Data extracted from a collection:

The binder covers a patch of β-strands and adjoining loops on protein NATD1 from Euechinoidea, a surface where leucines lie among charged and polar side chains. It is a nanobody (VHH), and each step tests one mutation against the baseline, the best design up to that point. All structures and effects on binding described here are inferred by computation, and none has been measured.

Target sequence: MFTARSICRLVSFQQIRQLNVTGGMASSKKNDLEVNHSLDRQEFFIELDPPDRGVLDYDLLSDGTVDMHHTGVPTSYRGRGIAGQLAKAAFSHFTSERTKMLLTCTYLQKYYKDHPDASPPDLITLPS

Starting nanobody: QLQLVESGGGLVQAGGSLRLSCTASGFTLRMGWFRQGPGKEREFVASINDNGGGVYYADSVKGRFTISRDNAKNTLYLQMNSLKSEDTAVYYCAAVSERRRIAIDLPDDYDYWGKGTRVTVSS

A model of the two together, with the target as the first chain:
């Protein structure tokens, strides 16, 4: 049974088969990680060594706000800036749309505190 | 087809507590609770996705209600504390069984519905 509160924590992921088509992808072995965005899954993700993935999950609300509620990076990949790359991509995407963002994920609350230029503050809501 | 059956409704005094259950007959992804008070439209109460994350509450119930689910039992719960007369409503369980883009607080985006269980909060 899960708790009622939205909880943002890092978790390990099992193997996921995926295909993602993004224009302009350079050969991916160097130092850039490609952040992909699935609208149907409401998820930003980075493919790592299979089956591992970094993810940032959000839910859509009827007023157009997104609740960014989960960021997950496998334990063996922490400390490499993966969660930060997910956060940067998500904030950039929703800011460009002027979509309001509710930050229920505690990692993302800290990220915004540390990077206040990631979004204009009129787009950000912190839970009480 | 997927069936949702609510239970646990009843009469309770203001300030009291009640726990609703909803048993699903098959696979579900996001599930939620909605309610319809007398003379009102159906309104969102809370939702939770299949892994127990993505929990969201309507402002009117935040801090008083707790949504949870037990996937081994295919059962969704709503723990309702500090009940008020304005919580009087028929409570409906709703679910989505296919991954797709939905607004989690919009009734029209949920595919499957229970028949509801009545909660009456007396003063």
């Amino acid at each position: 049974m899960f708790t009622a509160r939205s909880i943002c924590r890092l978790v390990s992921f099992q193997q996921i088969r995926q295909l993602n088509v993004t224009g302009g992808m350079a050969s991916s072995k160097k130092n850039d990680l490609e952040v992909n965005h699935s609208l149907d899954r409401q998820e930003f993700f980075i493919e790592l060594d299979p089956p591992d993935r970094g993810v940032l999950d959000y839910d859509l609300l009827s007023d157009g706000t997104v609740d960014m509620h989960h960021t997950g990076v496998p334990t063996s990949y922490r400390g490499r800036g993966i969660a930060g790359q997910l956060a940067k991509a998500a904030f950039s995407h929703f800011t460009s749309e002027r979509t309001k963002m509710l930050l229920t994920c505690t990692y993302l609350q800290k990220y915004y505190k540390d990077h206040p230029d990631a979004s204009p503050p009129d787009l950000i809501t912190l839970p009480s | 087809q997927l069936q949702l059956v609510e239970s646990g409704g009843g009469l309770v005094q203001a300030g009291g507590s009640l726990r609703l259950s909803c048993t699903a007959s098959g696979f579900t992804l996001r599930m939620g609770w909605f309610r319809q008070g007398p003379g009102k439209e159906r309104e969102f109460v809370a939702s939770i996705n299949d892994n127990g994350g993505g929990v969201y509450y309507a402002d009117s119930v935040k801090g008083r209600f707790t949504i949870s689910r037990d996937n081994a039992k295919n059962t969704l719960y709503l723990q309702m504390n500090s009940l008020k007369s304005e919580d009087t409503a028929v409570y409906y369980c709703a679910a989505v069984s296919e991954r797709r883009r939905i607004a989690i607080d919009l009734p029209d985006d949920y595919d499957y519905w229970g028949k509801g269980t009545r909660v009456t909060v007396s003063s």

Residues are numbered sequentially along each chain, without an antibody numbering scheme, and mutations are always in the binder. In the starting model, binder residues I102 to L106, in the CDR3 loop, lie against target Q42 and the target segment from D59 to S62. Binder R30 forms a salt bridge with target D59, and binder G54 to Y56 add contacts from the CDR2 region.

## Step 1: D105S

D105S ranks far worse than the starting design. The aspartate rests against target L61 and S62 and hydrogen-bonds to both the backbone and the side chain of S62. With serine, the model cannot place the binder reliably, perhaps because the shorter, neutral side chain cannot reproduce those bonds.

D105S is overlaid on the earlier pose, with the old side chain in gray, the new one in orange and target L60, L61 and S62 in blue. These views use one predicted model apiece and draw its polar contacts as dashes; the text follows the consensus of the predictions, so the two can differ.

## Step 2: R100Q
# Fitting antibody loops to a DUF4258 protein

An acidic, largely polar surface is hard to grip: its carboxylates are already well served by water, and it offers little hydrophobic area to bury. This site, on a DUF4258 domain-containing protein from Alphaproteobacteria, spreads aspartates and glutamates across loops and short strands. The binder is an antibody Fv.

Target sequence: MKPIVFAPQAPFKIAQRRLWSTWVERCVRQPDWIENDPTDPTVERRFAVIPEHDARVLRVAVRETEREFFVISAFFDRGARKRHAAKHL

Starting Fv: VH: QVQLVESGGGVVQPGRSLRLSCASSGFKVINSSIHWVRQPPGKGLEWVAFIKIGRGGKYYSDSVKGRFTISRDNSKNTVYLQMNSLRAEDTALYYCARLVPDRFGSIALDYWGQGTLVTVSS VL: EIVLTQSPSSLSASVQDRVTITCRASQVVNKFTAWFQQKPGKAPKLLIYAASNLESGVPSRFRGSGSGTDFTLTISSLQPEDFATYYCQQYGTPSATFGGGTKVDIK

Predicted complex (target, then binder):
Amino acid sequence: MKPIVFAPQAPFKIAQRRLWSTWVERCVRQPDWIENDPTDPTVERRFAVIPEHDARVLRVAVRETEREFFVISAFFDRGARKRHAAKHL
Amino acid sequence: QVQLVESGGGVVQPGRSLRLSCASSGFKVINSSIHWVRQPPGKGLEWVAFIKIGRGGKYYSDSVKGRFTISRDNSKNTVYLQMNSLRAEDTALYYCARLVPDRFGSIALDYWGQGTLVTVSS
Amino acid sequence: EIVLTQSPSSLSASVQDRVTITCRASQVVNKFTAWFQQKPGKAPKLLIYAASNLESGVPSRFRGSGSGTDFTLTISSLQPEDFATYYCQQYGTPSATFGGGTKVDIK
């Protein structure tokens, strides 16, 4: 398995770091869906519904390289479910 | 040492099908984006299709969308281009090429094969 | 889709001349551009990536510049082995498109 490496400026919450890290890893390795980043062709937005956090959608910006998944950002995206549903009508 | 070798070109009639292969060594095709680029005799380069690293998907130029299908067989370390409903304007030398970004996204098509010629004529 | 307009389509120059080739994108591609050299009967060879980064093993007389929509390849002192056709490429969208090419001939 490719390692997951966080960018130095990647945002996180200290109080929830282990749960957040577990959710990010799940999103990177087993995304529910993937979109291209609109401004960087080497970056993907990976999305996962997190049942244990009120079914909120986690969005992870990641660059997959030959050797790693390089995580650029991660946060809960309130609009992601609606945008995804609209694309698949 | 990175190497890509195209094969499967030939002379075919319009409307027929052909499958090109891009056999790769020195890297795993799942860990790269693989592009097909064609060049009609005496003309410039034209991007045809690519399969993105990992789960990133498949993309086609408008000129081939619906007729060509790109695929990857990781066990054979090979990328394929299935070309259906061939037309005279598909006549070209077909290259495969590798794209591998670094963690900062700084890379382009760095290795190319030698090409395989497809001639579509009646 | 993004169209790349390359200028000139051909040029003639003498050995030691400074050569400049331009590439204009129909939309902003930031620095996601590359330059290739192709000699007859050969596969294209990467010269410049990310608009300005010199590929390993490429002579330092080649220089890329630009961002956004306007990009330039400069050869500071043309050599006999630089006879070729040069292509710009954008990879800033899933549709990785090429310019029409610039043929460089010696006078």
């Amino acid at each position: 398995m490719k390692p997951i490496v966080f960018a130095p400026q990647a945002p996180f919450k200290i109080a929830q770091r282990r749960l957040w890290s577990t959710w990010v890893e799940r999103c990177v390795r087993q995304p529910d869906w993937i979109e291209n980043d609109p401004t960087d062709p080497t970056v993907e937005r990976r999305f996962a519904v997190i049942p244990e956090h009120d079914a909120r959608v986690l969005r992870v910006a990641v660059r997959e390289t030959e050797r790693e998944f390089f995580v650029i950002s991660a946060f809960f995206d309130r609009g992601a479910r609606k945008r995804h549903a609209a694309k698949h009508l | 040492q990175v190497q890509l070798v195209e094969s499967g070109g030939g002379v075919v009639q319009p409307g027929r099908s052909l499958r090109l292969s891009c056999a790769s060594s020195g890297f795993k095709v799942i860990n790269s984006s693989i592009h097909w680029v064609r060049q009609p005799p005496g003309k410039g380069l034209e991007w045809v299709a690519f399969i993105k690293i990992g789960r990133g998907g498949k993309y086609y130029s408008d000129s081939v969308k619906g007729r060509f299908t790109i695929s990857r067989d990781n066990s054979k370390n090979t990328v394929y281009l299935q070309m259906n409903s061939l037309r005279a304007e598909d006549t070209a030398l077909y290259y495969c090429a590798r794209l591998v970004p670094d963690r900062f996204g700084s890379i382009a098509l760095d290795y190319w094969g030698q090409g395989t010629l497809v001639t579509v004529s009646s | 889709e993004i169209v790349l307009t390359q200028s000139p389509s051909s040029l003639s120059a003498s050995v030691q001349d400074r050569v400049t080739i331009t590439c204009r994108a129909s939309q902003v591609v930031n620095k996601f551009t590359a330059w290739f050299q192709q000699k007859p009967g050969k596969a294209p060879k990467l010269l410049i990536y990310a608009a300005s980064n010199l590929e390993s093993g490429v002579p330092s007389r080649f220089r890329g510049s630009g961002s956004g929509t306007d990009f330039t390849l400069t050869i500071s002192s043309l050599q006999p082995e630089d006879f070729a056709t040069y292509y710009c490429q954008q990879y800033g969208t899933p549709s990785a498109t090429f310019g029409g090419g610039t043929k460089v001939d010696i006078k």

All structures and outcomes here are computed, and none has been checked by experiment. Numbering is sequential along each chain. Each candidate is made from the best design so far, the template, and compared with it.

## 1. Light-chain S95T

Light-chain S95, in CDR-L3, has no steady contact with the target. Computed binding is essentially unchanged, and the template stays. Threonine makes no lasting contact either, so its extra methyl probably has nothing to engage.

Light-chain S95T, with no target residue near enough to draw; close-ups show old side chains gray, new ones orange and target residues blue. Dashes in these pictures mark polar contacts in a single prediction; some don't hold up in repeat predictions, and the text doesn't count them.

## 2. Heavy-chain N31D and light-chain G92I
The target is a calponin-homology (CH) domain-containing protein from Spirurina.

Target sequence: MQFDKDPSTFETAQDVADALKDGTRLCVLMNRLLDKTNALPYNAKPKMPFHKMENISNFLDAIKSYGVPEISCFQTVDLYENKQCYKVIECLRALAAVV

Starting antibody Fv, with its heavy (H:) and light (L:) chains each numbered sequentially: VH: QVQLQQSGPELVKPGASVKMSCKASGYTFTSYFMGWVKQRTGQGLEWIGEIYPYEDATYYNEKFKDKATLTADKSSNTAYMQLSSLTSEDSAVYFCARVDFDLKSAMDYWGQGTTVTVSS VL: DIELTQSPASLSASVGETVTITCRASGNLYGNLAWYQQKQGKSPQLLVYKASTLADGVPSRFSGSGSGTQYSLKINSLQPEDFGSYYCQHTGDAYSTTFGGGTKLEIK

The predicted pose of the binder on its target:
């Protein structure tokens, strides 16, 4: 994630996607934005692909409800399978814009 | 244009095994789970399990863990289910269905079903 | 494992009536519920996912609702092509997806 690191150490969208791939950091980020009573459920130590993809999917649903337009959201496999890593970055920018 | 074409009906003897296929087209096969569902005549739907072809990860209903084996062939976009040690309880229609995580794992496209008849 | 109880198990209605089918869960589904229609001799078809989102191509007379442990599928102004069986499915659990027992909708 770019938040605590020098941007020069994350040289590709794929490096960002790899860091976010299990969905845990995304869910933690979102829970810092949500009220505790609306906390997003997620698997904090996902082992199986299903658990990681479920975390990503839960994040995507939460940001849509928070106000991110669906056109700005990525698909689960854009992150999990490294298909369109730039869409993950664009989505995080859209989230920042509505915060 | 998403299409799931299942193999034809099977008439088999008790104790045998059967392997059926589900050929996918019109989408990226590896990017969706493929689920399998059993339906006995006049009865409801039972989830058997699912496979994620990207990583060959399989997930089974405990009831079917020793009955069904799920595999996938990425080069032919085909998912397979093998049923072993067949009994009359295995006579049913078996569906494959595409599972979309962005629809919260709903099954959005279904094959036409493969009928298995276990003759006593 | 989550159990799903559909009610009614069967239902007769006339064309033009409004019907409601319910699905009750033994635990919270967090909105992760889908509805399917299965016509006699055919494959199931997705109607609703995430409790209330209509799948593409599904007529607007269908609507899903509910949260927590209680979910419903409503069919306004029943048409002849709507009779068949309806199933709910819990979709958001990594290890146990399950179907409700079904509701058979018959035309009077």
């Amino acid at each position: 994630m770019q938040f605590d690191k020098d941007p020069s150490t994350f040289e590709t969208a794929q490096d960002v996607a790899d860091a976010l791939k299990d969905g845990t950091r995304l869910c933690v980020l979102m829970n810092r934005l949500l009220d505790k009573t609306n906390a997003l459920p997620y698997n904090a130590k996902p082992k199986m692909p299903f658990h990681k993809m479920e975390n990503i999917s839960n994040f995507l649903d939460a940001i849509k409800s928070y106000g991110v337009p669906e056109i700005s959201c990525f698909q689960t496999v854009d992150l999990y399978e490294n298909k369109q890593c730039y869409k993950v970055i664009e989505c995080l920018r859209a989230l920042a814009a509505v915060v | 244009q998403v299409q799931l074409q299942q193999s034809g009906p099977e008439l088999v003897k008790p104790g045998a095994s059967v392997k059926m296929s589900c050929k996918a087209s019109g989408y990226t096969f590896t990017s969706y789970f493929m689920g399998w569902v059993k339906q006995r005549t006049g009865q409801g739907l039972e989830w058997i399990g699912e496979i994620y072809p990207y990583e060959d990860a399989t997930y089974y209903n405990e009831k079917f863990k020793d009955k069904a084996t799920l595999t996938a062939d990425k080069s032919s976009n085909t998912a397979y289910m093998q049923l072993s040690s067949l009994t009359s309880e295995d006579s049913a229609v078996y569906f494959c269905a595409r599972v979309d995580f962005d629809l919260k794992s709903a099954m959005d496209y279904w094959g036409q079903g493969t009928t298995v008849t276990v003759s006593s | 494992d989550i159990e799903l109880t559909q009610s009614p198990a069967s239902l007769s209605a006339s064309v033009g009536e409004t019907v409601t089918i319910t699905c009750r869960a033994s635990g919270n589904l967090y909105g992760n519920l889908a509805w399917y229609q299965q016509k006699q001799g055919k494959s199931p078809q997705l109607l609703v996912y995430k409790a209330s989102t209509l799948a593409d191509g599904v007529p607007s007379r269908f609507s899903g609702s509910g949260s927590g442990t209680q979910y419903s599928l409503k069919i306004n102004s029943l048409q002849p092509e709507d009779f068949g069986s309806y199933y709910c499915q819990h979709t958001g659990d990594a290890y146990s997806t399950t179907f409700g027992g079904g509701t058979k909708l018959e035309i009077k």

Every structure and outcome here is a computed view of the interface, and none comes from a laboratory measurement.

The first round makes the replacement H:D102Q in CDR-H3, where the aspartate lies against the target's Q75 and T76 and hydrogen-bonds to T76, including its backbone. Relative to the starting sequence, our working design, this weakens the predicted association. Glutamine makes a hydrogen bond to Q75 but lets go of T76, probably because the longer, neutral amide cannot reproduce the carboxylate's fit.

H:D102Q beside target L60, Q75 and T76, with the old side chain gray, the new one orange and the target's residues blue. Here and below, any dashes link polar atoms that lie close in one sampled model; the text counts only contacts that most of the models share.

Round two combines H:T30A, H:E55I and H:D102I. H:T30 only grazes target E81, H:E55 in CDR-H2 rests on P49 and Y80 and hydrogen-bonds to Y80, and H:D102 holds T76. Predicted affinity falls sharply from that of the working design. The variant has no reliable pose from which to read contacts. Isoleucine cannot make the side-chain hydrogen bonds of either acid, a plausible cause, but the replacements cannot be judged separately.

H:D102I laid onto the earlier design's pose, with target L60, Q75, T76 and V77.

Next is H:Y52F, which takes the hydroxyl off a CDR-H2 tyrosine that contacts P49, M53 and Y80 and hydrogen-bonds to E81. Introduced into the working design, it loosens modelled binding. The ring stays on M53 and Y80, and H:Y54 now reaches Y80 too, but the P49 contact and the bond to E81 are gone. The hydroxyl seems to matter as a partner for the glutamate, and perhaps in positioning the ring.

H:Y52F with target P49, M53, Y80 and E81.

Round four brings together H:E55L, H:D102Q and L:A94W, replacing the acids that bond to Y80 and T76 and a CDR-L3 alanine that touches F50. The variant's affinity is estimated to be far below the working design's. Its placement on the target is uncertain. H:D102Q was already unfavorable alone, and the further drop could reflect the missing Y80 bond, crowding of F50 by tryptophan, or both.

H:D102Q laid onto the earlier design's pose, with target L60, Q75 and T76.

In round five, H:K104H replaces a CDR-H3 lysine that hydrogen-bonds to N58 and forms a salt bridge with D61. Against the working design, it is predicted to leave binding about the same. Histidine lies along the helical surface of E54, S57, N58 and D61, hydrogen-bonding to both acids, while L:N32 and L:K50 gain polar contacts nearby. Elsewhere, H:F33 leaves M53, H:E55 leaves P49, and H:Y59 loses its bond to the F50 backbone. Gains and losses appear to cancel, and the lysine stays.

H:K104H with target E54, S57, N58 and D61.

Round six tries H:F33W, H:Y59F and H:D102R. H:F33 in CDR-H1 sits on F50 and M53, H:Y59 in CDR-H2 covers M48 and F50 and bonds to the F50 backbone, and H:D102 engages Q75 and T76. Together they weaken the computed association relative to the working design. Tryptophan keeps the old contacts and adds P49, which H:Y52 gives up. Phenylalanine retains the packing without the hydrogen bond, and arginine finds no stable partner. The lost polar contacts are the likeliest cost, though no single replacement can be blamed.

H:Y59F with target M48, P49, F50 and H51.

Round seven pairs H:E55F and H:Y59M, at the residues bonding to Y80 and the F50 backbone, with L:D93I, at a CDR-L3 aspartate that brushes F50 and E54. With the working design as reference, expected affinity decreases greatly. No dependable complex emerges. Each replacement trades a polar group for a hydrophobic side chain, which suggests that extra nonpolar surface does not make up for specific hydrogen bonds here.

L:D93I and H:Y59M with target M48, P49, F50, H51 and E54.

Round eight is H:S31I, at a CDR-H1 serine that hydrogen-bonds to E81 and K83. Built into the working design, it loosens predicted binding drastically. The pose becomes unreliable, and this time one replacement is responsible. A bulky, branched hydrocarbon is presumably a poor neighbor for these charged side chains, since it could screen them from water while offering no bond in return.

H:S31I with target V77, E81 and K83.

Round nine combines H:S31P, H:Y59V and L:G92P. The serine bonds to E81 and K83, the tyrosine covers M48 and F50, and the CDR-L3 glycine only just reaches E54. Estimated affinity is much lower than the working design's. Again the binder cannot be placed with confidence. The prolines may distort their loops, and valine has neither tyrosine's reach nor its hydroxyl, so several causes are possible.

**DIRECTIONS FOR THIS TASK**
Which lines of the records hold the string "hydrophobic"? Copy each one.

**SOLUTION TO THIS PROBLEM**
An acidic, largely polar surface is hard to grip: its carboxylates are already well served by water, and it offers little hydrophobic area to bury. This site, on a DUF4258 domain-containing protein from Alphaproteobacteria, spreads aspartates and glutamates across loops and short strands. The binder is an antibody Fv.
Round seven pairs H:E55F and H:Y59M, at the residues bonding to Y80 and the F50 backbone, with L:D93I, at a CDR-L3 aspartate that brushes F50 and E54. With the working design as reference, expected affinity decreases greatly. No dependable complex emerges. Each replacement trades a polar group for a hydrophobic side chain, which suggests that extra nonpolar surface does not make up for specific hydrogen bonds here.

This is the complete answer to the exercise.